Purpose: Convert CSV files into Unreal DataTables based on a row struct definition.
How to Use:
-
Prepare a CSV file (columns must match
FBuildingMeshDatafromBuildingMeshData.h, e.g.,MeshName,Corner0_X, …). -
In the EUW, choose Import CSV → DataTable.
-
Provide:
- CSV path
- Destination folder (must start with
/Game/...) - Row Struct (usually
FBuildingMeshData)
-
Script (
import_csv_to_datatable.py) will create or overwrite a DataTable.
Benefit: Bridges external design data (e.g., Rhino/Grasshopper exported CSVs) into Unreal Engine for direct use in modular assembly workflows.
7. Assemble Building

Purpose: Automatically assemble building blocks into a complete modular building inside Unreal Engine using data-driven workflows.
How to Use:
- Prepare a DataTable (from step 6) with mesh names and placement data.
- In EUW, select Assemble Building.
- The system spawns actors or Blueprints according to DataTable entries and groups them under a master building actor.
Benefit: Reduces manual drag-and-drop work, enables repeatable parametric-like building assembly directly in Unreal Engine.
8. Merge Components → StaticMesh

Purpose: Convert selected Blueprint components or placed actors into standalone Static Mesh assets for optimization, reuse, archiving, or Nanite conversion in Unreal Engine.
How to Use:
- Select one or more Blueprints (in Content Browser) and/or Actors (in the Level).
- Open the Modular Building EUW and choose Merge Components → StaticMesh.
- Specify a target folder (e.g.,
/Game/MergedAssets/BuildingParts/). - (Optional) Enable Nanite.
- Click Run Merge — system auto-spawns temp preview actors (for BP), collects visible StaticMeshComponents, merges them, builds & saves StaticMesh, and syncs to Content Browser.

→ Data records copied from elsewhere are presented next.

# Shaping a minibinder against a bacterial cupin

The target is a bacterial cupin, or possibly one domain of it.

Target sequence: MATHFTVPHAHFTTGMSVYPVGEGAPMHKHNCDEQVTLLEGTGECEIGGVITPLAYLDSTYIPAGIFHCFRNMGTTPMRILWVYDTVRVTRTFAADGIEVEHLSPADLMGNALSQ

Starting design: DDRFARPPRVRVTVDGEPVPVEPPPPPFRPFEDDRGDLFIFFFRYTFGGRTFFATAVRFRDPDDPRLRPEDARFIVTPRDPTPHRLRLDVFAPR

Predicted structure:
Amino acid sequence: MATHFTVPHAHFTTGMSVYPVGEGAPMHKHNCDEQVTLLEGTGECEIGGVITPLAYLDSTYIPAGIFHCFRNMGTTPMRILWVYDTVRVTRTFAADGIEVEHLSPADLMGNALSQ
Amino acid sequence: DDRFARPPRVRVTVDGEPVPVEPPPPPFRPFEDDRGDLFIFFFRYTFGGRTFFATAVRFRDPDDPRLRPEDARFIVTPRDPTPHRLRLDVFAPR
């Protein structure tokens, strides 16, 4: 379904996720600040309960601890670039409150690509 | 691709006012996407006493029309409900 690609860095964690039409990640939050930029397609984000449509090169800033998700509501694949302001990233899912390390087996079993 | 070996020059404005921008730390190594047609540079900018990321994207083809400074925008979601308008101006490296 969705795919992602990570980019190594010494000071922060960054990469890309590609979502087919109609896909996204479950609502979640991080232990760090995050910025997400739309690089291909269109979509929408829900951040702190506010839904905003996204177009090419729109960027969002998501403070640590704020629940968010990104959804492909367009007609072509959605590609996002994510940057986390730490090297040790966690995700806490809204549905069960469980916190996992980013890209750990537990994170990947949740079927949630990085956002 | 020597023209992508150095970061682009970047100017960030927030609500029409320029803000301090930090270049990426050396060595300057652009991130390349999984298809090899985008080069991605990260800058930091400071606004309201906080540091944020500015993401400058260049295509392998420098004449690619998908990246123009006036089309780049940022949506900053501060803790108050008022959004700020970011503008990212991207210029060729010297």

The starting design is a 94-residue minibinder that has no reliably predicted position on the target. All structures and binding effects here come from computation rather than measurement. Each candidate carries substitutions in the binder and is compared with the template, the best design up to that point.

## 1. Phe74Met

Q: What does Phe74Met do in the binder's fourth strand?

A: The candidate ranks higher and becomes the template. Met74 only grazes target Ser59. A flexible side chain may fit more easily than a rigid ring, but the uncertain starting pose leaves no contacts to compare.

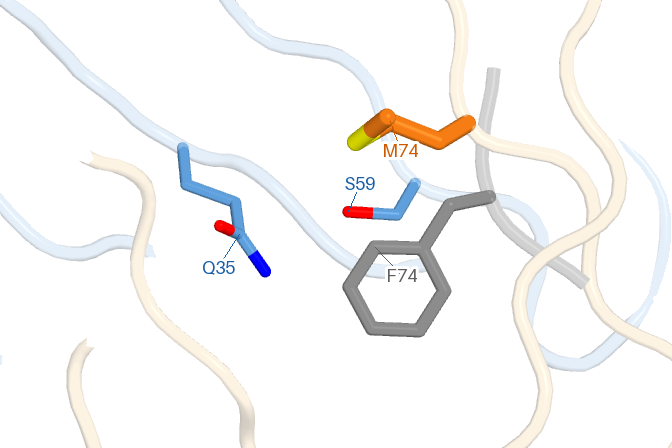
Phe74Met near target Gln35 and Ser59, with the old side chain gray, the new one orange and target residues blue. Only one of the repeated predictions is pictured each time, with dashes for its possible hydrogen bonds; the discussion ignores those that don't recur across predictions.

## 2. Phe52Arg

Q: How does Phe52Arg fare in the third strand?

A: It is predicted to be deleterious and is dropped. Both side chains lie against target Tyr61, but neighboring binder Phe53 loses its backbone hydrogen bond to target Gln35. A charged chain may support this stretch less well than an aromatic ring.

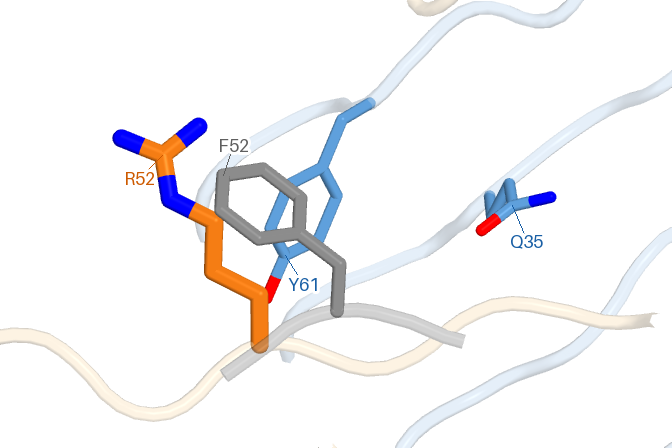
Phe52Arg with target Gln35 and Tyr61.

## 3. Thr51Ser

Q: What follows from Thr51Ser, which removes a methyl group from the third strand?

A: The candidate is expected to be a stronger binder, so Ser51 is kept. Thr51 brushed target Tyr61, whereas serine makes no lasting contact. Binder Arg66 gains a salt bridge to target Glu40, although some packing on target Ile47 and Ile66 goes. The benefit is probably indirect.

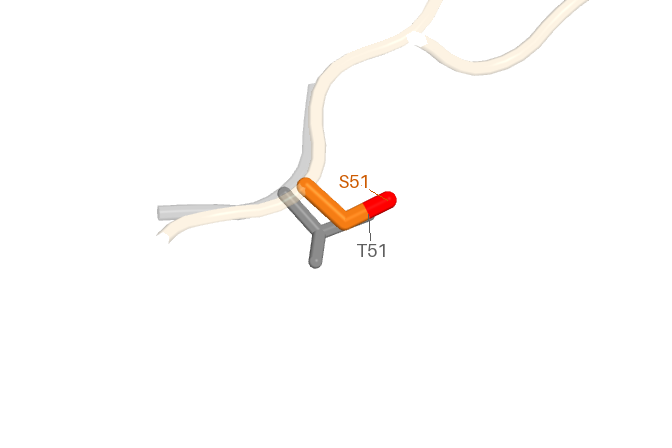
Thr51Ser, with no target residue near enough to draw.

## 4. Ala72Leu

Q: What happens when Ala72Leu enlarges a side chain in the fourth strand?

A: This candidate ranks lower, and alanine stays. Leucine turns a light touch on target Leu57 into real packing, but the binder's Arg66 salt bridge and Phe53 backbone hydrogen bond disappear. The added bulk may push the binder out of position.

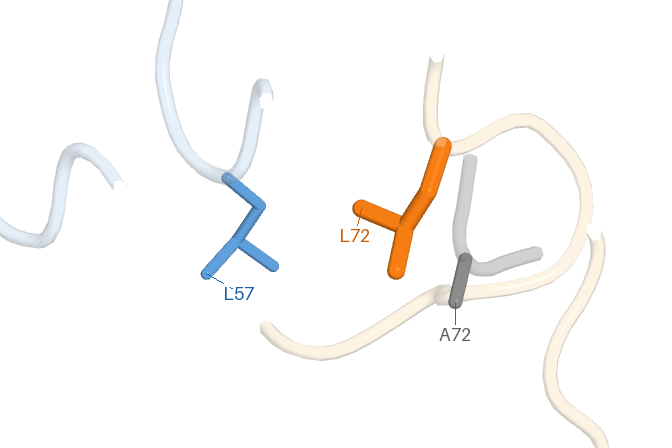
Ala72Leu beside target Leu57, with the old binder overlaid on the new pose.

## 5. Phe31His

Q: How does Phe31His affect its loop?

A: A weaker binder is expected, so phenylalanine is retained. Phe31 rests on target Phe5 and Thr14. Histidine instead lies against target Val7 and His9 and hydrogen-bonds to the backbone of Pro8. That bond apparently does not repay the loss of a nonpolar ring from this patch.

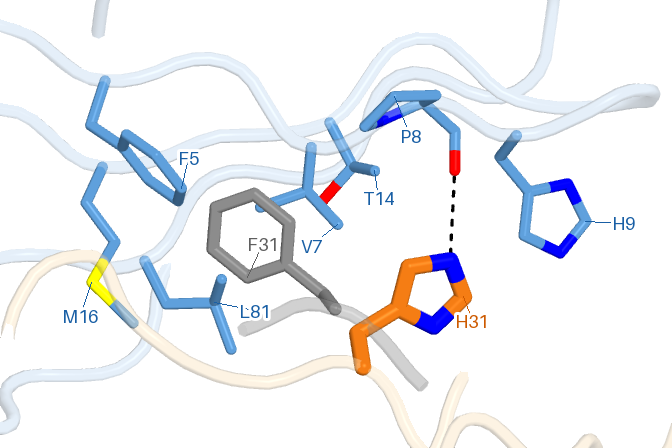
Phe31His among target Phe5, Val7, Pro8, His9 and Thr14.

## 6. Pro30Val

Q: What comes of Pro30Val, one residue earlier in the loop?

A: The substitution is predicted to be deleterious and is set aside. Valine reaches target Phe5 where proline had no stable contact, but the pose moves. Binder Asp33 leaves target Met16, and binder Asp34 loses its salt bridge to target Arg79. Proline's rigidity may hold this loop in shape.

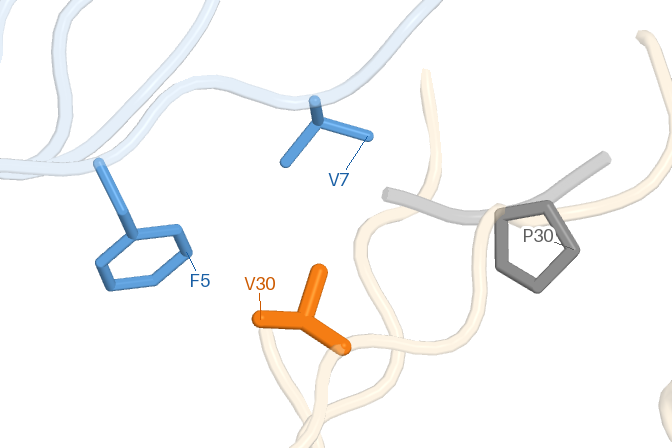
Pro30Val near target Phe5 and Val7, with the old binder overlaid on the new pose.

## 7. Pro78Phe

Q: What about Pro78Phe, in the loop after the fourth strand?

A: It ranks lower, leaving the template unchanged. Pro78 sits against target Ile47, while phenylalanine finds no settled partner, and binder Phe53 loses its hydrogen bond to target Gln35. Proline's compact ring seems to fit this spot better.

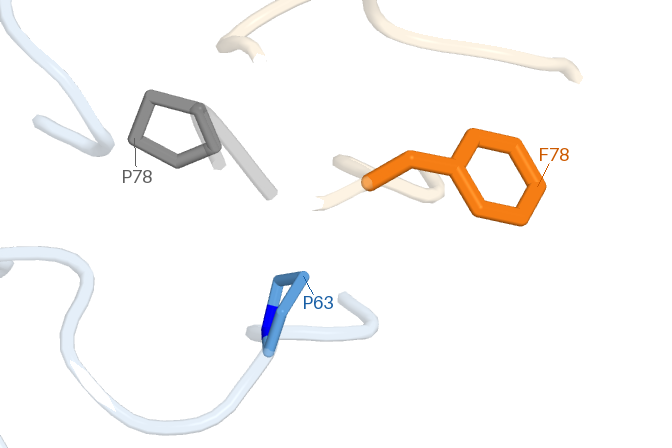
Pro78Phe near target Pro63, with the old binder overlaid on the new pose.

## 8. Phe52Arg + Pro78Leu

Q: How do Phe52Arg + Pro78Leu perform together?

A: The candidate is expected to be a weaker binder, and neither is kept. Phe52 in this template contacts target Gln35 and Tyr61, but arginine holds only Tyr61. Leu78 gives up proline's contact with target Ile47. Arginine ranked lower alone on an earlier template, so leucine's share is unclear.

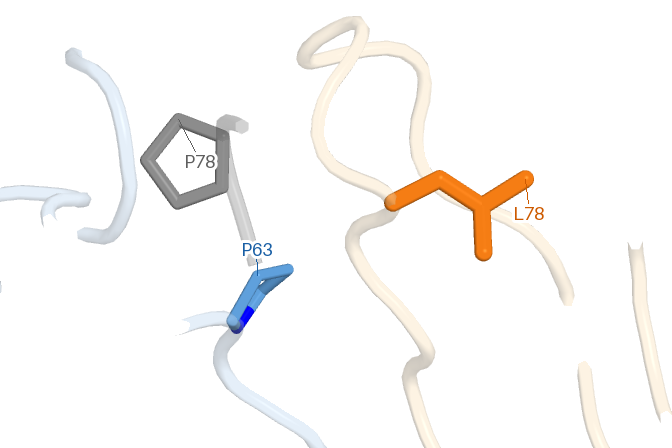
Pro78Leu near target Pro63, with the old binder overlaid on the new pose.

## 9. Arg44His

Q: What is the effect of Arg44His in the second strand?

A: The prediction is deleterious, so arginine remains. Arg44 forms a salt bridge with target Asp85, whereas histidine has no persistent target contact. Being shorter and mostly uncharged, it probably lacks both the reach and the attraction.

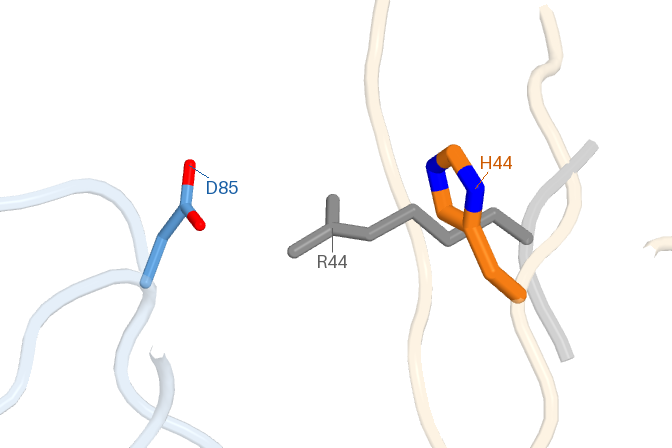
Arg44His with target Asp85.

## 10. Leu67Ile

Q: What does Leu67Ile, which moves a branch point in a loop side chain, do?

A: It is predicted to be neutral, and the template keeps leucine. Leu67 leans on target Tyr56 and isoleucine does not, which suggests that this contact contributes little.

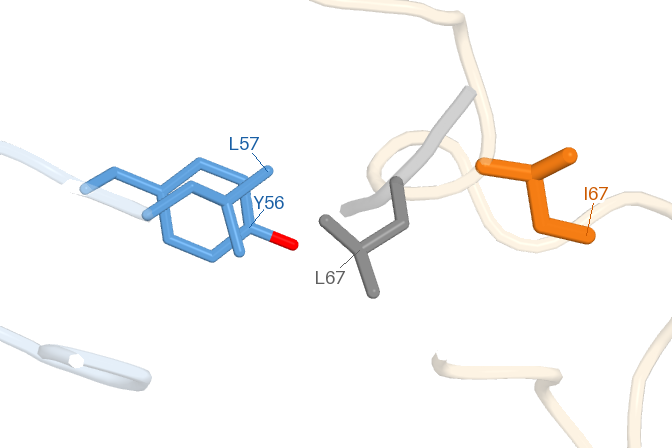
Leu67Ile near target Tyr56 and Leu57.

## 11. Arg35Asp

Benefit: Transforms modular Blueprint assemblies or placed building elements into single StaticMesh assets. Greatly improves performance, ease of reuse, LOD/Nanite workflows, and supports asset export pipelines for large projects or procedural generation results.
The Modular Building Plugin integrates asset management, collision setup, material assignment, Blueprint harvesting, grouping, data import, and automated assembly into a single workflow.
By leveraging these seven tools, teams can drastically reduce manual repetitive tasks, ensure consistency across assets, and enable data-driven design-to-engine pipelines.
This plugin is particularly suited for workflows involving parametric modeling, digital construction, and AR/VR simulation, making Unreal Engine a hub for both design iteration and final deployment.
Using the Modular Building plugin, a complex architectural structure consisting of 25 units was imported and assembled.